◆ **Source records**:

○ ○ ○ ○ ○ ○ ○

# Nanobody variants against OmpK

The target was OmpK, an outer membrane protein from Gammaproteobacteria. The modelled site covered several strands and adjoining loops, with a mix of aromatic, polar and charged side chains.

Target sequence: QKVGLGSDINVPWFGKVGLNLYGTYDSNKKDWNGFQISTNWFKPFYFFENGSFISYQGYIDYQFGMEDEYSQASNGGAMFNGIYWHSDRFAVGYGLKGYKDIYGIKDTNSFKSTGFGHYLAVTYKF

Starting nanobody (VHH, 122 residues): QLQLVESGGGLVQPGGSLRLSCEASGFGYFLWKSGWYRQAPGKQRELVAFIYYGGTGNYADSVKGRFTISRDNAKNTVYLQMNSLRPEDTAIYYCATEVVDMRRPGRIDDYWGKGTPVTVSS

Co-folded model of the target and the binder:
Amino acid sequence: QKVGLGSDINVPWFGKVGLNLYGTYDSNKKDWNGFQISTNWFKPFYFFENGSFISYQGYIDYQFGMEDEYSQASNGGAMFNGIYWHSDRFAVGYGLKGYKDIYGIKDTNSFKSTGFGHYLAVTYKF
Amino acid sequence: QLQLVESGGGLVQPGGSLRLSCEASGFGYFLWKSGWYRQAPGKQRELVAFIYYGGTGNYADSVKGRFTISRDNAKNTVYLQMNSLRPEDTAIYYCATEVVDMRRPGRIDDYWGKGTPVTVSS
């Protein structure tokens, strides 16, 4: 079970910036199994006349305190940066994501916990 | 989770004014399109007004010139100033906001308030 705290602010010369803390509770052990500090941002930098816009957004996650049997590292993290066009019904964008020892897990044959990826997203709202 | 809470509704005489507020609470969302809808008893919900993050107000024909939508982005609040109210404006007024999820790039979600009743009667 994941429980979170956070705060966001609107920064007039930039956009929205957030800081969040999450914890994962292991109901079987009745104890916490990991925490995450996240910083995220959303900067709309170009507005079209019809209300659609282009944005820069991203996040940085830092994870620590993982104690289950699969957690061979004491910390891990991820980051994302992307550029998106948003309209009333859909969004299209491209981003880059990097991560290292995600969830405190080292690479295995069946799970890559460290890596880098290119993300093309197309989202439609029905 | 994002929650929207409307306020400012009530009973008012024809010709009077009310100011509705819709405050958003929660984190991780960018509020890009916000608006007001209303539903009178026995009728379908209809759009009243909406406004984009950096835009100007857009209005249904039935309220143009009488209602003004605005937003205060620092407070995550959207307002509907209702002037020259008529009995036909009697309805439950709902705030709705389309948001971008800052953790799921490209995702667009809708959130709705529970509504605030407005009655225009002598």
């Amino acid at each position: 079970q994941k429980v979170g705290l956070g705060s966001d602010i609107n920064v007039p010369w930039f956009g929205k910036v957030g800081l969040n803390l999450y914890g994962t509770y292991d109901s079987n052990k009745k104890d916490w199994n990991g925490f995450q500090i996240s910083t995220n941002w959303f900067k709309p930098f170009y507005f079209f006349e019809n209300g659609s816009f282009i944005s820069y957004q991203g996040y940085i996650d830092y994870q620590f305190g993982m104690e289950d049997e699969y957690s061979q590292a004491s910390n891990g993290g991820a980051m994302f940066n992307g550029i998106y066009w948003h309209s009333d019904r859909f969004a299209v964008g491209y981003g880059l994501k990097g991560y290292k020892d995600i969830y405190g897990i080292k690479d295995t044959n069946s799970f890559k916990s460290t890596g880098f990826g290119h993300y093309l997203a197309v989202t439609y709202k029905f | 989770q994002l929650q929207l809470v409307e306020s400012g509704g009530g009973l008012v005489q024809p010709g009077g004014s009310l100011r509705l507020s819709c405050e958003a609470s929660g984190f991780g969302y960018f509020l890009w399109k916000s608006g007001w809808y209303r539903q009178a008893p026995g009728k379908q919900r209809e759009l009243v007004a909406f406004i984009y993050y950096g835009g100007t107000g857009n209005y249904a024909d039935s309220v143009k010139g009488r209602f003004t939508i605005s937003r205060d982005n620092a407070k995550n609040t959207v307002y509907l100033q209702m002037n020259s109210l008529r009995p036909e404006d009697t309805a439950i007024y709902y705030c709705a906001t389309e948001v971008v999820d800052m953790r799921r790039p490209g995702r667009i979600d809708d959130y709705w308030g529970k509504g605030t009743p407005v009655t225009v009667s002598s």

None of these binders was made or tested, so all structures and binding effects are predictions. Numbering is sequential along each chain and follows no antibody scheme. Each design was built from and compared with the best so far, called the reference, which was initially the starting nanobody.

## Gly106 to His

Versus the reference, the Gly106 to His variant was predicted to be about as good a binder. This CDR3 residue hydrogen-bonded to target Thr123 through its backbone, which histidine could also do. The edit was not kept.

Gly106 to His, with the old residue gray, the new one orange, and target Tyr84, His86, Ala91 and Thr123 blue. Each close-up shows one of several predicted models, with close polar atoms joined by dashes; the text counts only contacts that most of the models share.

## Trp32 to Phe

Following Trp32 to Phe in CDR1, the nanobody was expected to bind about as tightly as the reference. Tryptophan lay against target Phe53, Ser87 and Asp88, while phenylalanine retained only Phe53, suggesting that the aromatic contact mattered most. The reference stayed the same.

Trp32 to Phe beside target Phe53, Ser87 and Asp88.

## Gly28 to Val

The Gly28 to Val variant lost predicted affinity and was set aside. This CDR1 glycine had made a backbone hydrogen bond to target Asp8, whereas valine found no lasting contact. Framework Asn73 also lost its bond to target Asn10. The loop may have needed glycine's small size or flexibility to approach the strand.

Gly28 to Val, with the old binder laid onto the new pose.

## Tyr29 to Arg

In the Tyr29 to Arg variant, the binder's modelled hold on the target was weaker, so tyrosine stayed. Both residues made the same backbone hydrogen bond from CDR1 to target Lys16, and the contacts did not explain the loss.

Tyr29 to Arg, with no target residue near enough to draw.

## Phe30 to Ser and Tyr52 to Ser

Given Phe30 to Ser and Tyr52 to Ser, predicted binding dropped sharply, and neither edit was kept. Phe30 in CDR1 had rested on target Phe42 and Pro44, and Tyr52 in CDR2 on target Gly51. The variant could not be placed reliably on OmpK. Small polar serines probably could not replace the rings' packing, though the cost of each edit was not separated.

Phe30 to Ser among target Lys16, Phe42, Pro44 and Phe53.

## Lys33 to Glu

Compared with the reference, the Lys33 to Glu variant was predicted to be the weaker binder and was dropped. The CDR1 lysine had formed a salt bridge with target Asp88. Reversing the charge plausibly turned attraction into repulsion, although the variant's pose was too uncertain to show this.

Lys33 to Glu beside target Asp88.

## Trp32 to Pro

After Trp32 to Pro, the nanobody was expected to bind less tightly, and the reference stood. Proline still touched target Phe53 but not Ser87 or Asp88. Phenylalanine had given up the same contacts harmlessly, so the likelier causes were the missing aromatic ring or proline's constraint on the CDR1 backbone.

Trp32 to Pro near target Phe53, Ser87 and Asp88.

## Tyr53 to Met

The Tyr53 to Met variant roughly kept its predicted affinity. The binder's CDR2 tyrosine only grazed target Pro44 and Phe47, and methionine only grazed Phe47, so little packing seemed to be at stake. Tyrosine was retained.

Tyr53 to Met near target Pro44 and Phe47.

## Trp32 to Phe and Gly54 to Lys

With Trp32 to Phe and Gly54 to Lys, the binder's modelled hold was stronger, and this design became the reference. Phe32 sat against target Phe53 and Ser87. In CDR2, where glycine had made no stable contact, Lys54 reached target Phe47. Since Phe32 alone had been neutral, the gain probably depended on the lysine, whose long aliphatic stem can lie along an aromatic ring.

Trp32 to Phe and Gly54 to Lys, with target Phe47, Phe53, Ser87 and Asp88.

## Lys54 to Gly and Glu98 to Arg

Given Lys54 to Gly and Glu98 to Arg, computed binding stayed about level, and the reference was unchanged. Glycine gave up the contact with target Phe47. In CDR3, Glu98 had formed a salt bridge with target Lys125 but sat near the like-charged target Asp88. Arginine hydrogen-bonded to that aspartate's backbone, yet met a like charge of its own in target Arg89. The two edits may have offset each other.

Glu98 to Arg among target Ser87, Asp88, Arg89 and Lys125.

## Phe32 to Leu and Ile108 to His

○ ○ ○ ○ ○ ○ ○

◆ **TASK BRIEF**: Your task is to collect every line above that contains the word "QKVGLGSDINVPWFGKVGLNLYGTYDSNKKDWNGFQISTNWFKPFYFFENGSFISYQGYIDYQFGMEDEYSQASNGGAMFNGIYWHSDRFAVGYGLKGYKDIYGIKDTNSFKSTGFGHYLAVTYKF".

◆ **WRITTEN ANSWER**:
Target sequence: QKVGLGSDINVPWFGKVGLNLYGTYDSNKKDWNGFQISTNWFKPFYFFENGSFISYQGYIDYQFGMEDEYSQASNGGAMFNGIYWHSDRFAVGYGLKGYKDIYGIKDTNSFKSTGFGHYLAVTYKF
Amino acid sequence: QKVGLGSDINVPWFGKVGLNLYGTYDSNKKDWNGFQISTNWFKPFYFFENGSFISYQGYIDYQFGMEDEYSQASNGGAMFNGIYWHSDRFAVGYGLKGYKDIYGIKDTNSFKSTGFGHYLAVTYKF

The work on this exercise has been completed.